Федор Достоевский - Бобок

Бобок
Название: Бобок
Автор:
Жанр: Русская классика
Серии: Нет данных
ISBN: Нет данных
Год: 2006
О чем книга "Бобок"

«На этот раз помещаю «Записки одного лица». Это не я; это совсем другое лицо. Я думаю, более не надо никакого предисловия.

Семен Ардальонович третьего дня мне как раз:

– Да будешь ли ты, Иван Иваныч, когда-нибудь трезв, скажи на милость?..»

Бесплатно читать онлайн Бобок


На этот раз помещаю «Записки одного лица». Это не я; это совсем другое лицо. Я думаю, более не надо никакого предисловия.

Семен Ардальонович третьего дня мне как раз:

– Да будешь ли ты, Иван Иваныч, когда-нибудь трезв, скажи на милость?

Странное требование. Я не обижаюсь, я человек робкий; но, однако же, вот меня и сумасшедшим сделали. Списал с меня живописец портрет из случайности: «Все-таки ты, говорит, литератор». Я дался, он и выставил. Читаю: «Ступайте смотреть на это болезненное, близкое к помешательству лицо».

Оно пусть, но ведь как же, однако, так прямо в печати? В печати надо все благородное; идеалов надо, а тут…

Скажи по крайней мере косвенно, на то тебе слог. Нет, он косвенно уже не хочет. Ныне юмор и хороший слог исчезают и ругательства заместо остроты принимаются. Я не обижаюсь: не бог знает какой литератор, чтобы с ума сойти. Написал повесть – не напечатали. Написал фельетон – отказали. Этих фельетонов я много по разным редакциям носил, везде отказывали: «Соли, говорят, у вас нет».
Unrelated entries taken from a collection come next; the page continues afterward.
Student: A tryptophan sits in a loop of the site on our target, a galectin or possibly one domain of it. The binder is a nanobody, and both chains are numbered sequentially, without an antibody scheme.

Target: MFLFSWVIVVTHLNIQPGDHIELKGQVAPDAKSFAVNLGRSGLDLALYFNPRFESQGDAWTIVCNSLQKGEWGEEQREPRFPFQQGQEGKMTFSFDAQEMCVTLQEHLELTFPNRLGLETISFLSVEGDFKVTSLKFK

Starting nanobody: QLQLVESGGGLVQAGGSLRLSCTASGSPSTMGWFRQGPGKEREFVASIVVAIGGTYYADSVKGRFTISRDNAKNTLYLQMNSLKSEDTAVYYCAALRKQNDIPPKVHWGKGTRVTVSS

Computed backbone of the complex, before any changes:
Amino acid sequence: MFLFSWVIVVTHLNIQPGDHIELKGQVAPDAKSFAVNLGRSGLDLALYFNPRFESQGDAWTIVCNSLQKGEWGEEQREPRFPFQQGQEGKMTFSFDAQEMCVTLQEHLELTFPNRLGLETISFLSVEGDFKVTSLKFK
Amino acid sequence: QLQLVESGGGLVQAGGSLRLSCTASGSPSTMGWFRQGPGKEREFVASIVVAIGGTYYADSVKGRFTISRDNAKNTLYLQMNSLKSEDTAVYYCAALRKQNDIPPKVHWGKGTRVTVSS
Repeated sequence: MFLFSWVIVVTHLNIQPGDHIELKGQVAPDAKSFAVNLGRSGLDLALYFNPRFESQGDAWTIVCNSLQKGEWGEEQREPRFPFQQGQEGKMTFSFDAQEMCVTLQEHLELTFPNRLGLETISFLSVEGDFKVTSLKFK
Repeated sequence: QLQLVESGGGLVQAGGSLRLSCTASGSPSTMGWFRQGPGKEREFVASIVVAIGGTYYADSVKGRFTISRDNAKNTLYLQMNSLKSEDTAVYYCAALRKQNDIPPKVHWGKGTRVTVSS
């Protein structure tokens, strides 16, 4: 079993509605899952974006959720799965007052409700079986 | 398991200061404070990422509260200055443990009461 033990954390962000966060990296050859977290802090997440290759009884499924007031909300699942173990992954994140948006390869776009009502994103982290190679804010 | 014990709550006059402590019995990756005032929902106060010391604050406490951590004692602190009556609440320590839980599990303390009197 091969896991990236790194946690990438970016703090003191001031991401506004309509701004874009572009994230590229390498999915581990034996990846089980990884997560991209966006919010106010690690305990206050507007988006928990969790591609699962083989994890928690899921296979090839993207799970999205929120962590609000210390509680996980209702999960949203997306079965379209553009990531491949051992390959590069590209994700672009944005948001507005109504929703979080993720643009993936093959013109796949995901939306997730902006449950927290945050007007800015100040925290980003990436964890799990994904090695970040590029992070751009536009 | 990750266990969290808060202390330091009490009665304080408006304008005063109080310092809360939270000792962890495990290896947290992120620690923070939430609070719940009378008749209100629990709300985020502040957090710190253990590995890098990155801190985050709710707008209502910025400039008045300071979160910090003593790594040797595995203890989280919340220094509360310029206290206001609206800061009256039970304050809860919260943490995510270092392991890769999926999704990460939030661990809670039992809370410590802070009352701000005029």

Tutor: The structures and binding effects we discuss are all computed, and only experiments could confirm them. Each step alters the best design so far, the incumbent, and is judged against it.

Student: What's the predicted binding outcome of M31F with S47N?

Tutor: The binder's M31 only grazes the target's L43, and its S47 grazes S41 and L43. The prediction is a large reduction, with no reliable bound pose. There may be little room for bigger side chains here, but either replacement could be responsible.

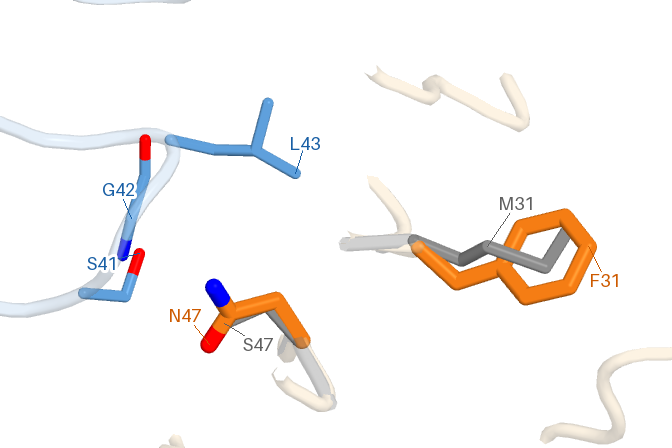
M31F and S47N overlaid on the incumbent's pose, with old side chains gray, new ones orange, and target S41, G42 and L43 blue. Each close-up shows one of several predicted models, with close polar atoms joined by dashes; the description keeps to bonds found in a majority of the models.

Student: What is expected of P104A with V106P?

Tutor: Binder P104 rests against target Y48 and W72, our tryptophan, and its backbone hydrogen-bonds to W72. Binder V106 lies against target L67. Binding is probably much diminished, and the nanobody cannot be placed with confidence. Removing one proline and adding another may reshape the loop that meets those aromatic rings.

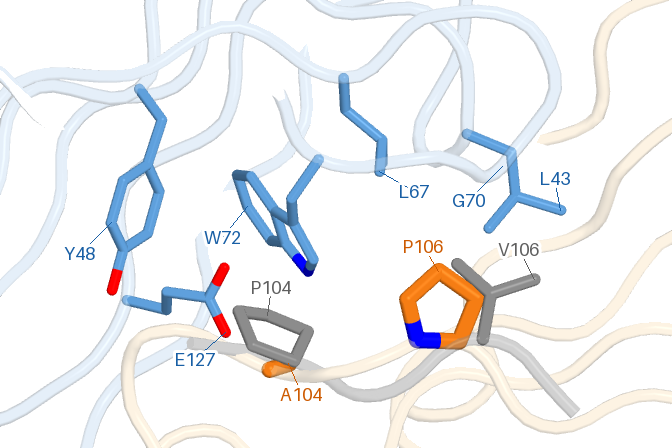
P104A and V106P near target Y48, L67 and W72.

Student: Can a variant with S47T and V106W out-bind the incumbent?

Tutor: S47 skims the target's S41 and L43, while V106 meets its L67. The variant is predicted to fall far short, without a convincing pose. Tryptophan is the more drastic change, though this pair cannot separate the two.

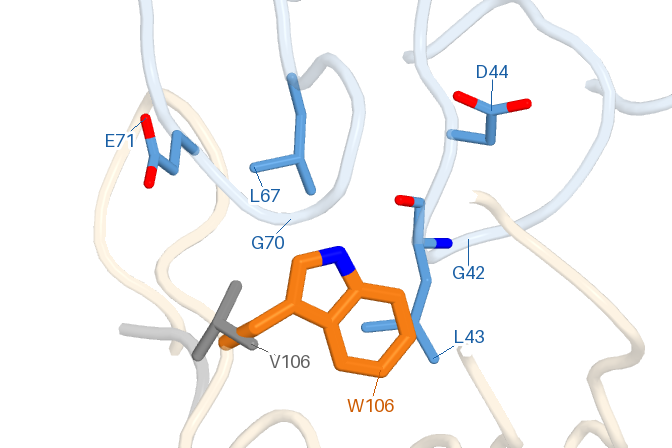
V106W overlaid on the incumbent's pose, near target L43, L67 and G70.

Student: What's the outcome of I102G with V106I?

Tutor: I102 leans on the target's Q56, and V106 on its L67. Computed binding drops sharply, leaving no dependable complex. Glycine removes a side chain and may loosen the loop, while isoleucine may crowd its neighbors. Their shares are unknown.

– Какой же тебе соли, – спрашиваю с насмешкою, – аттической?

Даже и не понимает. Перевожу больше книгопродавцам с французского. Пишу и объявления купцам: «Редкость! Красненький, дескать, чай, с собственных плантаций…» За панегирик его превосходительству покойному Петру Матвеевичу большой куш хватил. «Искусство нравиться дамам» по заказу книгопродавца составил. Вот этаких книжек я штук шесть в моей жизни пустил. Вольтеровы бонмо хочу собрать да боюсь, не пресно ли нашим покажется. Какой теперь Вольтер; нынче дубина, а не Вольтер! Последние зубы друг другу повыбили! Ну вот и вся моя литературная деятельность. Разве что безвозмездно письма по редакциям рассылаю, за моею полною подписью. Все увещания и советы даю, критикую и путь указую. В одну редакцию на прошлой неделе сороковое письмо за два года послал; четыре рубля на одни почтовые марки истратил. Характер у меня скверен, вот что.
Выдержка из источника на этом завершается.